The Last Lieutenant (Secondløitnanten) is a 1993 Norwegian film, directed by Hans Petter Moland and starring Espen Skjønberg. It was released in the USA with English subtitles.

==Plot==

The old sea-captain retires, but the next day, German World War II invasion of Norway begins. He then kisses his wife goodbye and is off to Regiment HQ. There, he finds a lack of leadership and morale that offends him. They laugh at him and his outdated uniform and discontinue the second lieutenant officer rank that he had earned years before. He is then sent with a few men to blow up a bridge. The young men laugh at him and ignore the old sea-captain's advice on how to destroy the bridge effectively. When it fails to collapse, he completes the job himself. He then returns to HQ to find that its officers have voted to surrender. He leaves the HQ with a few men; taking trucks and supplies to continue the fight. He later goes on to rebuild a small fighting unit with volunteers and draftees and achieves some battlefield success. Eventually, his men abandon him and he faces a German attack alone.

==Historical context==
The film is set during the early part of World War 2, and specifically around Operation Weserübung, the invasion of Norway and Denmark by Germany, beginning on 9 April 1940.

This film is based, somewhat loosely, on the actions of 2nd Lt. Thor O. Hannevig, Norwegian Army (Reserve). He was a retired sea Captain who rejoined the Norwegian Army and fought with a force of 150 mostly reserve soldiers as the Telemark Infantry Regiment after his original regiment surrendered on 9 April 1940. The ad hoc regiment operated from 21 April 1940, around the town of Vinje in Telemark County, until 3 May when the regiment became aware that the 4th Division had also capitulated, dashing any hope of relief forces. Most of his men were discharged from service at this time and left the area in civilian clothing. On 8 May, Hannevig and the remaining three soldiers and six female auxiliaries of the regiment were taken as prisoners of war and the 28 German POWs Hannevig's force had captured were freed.
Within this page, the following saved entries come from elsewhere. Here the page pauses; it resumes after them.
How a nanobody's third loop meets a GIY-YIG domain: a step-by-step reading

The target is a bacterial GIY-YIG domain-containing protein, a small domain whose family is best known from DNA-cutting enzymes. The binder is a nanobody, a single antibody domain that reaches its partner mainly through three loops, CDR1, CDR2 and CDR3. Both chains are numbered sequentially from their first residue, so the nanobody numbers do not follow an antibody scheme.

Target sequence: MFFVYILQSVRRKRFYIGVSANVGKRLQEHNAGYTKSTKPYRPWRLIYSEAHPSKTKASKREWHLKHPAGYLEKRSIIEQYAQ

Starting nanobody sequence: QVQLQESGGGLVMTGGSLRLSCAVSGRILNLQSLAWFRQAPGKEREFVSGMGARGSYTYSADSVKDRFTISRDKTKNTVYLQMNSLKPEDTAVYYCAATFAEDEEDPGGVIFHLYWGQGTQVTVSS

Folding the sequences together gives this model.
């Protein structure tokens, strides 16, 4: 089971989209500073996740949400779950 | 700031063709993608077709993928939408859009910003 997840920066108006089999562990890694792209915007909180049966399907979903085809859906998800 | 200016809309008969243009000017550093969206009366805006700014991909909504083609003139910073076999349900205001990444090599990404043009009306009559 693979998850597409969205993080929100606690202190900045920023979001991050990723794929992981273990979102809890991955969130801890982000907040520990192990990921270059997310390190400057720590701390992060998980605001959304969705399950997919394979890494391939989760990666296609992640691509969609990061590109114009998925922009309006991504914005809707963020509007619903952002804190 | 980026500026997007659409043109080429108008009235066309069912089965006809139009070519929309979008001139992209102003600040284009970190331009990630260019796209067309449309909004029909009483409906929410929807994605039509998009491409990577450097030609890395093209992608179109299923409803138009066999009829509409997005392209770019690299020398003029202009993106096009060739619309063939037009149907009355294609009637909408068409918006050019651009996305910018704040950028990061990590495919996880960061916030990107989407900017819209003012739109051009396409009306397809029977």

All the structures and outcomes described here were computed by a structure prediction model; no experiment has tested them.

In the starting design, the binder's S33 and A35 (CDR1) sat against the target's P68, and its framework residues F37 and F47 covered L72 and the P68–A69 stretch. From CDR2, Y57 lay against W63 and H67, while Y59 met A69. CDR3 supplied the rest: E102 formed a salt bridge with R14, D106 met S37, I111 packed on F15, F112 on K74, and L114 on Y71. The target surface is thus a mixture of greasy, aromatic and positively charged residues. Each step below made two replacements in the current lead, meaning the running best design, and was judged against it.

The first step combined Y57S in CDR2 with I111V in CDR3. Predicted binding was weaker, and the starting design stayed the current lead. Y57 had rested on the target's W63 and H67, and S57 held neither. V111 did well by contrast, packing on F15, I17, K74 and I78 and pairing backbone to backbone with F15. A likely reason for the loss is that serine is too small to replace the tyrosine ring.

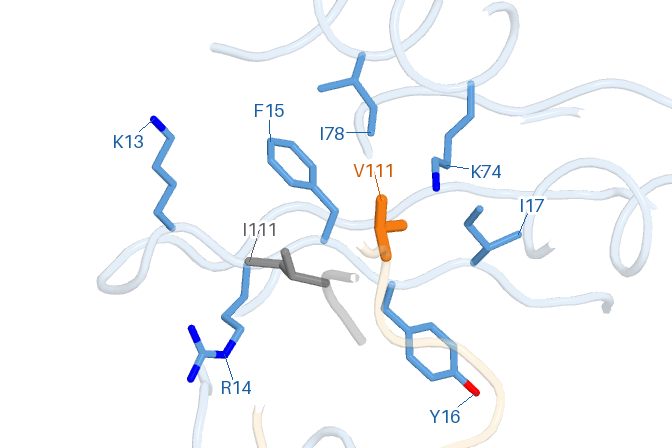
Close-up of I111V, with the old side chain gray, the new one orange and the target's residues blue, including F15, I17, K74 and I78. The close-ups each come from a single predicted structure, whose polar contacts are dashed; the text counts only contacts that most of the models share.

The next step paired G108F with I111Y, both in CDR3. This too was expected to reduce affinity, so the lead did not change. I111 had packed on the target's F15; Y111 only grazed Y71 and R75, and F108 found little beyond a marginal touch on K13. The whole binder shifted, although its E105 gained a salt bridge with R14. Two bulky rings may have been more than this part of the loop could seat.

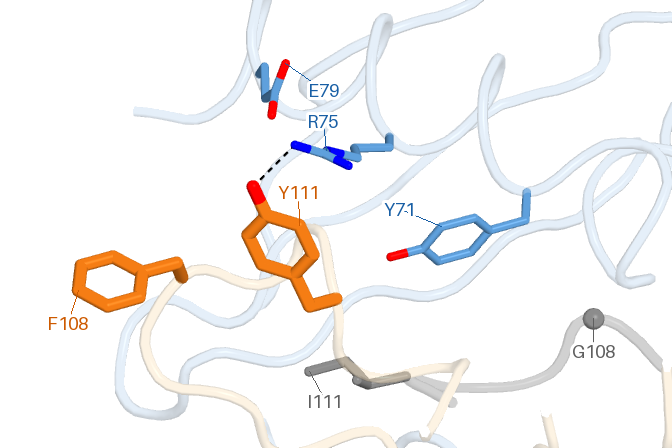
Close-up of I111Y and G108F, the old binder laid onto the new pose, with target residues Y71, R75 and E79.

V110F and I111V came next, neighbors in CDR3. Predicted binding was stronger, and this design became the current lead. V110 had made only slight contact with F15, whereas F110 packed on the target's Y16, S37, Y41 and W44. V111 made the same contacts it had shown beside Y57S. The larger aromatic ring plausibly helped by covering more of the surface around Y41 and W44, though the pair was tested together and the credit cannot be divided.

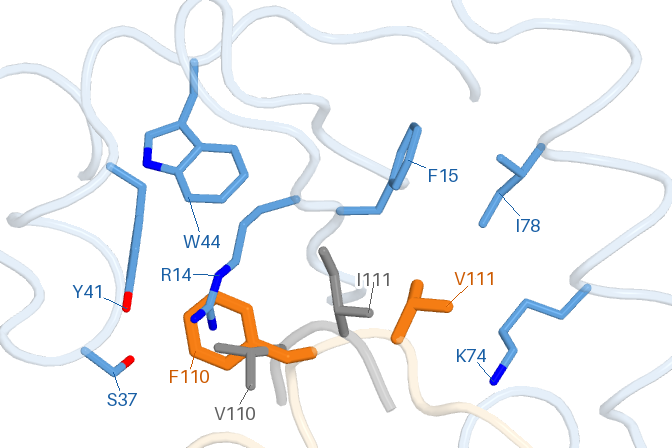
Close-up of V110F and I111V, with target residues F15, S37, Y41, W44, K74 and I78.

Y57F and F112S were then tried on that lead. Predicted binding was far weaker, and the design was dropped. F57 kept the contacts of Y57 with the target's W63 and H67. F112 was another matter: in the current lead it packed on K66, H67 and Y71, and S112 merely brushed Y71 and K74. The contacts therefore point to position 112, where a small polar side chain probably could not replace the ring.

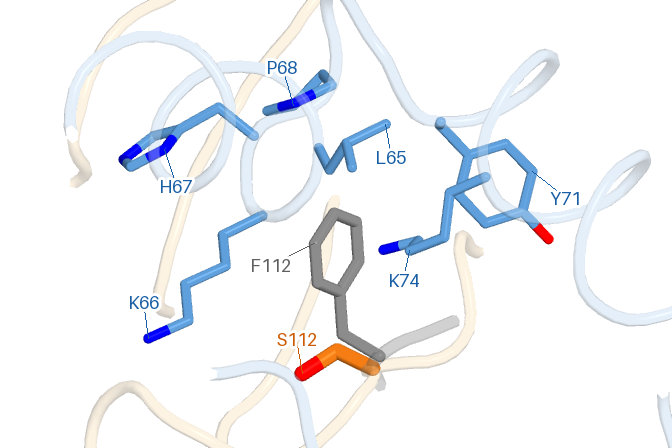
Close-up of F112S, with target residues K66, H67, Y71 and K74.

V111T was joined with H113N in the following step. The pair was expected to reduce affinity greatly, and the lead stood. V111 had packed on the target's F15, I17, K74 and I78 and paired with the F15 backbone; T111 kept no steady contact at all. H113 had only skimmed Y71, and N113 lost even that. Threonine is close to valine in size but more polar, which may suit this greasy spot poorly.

Key differences between the actual events and those depicted in the film are the age of Lt. Hannevig, that he disbanded his unit instead of being abandoned by his soldiers, and a small staff remained with him until he surrendered to the Germans. In addition, the German POWs his regiment had captured were still held, and were handed over to the German forces directly.